Traditional IPOs still clearly have their benefits, including greater visibility and prestige, but they can be costly and time intensive. An IPO can take two to three years to close, whereas a SPAC can be completed in as little as two to three months. Additionally, SPACs have to make fewer disclosures, can provide forward guidance once they announce their acquisition target, and set their own deal valuation as opposed to an initial public offering process where the offering price can change dramatically based on the strength of the investment bank’s book-building process.
To be sure, not all SPAC deals will be successful—and “streamlined processes” is also a euphemism for less protection and less transparency for individual investors, which has rightfully prompted increased scrutiny from regulators.
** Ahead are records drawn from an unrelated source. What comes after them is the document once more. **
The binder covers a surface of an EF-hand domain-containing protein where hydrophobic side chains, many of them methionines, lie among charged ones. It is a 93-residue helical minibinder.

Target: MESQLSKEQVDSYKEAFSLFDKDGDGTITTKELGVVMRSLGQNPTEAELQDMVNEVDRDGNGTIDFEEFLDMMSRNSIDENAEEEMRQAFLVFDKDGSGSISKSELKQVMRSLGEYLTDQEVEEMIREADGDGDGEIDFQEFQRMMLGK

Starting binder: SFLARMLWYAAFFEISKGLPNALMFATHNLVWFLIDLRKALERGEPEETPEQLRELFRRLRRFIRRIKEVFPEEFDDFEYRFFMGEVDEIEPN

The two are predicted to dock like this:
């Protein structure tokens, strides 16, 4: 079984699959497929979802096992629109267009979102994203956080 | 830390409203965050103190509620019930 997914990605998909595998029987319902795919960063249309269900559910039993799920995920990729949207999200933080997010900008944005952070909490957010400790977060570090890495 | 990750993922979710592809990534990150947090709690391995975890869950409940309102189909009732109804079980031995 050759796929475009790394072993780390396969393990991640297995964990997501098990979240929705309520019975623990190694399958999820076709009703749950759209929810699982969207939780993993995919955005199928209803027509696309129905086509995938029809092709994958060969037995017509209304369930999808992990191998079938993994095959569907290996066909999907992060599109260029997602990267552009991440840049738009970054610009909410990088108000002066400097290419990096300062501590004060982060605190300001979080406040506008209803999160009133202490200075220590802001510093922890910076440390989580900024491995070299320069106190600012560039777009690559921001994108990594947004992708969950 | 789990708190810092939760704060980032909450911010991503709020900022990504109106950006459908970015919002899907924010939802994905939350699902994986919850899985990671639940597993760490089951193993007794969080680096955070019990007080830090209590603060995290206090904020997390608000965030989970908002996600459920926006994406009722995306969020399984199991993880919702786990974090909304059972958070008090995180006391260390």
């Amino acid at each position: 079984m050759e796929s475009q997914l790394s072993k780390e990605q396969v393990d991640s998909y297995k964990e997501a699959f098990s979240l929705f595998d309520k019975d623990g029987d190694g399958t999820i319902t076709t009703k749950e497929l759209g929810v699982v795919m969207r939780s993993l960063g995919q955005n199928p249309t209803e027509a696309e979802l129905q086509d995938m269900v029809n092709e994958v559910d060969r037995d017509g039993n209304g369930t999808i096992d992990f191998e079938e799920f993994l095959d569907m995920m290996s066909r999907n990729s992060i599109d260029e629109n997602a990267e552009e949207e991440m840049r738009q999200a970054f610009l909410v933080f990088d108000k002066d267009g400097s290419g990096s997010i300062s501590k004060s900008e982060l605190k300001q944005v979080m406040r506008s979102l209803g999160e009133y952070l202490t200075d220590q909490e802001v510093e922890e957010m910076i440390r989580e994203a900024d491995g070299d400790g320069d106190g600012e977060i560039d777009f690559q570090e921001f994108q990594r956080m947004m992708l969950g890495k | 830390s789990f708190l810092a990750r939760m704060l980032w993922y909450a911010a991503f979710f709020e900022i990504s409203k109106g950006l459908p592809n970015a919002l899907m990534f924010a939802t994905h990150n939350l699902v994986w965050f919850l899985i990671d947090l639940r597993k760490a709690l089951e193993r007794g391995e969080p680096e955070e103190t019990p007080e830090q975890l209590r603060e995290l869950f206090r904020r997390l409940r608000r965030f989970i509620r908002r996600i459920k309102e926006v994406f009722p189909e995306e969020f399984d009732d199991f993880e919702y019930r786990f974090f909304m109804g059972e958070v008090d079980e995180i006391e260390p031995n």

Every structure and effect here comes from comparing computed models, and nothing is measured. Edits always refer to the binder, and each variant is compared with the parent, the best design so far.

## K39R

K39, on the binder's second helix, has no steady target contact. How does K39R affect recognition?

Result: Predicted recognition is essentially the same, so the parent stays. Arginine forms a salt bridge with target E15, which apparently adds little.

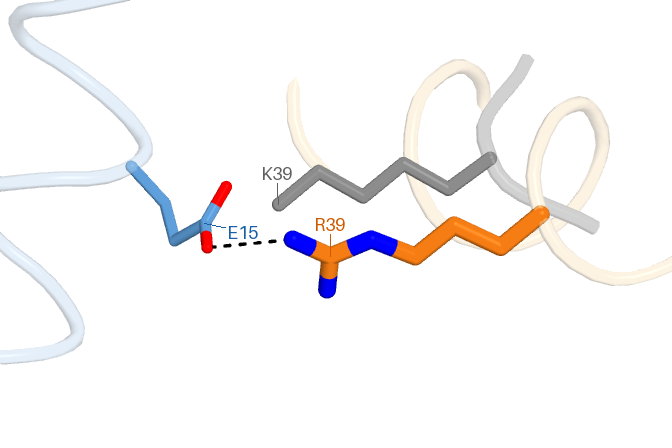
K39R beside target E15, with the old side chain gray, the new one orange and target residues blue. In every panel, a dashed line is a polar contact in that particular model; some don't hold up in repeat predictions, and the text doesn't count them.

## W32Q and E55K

Additionally, the economics for insiders can be substantial and associated fees are typically greater than those collected by investment banks for traditional initial public offerings. But investors have the option of redeeming their shares at the SPACs offering price if they do not like their acquisition target and they can also benefit from the pairing of warrants with their shares, which can provide an extra “kicker” to one’s investment returns if the stock rises over time.
While the SPAC structure certainly has its pros and cons, from a big picture perspective, they are increasingly the vehicle of choice for private companies seeking a sophisticated response to the structural issues of going public—and that is potentially a positive development for the markets overall. Only time will tell if they serve this special purpose, but this go around, SPAC may not be the four-letter word that today’s headlines suggest.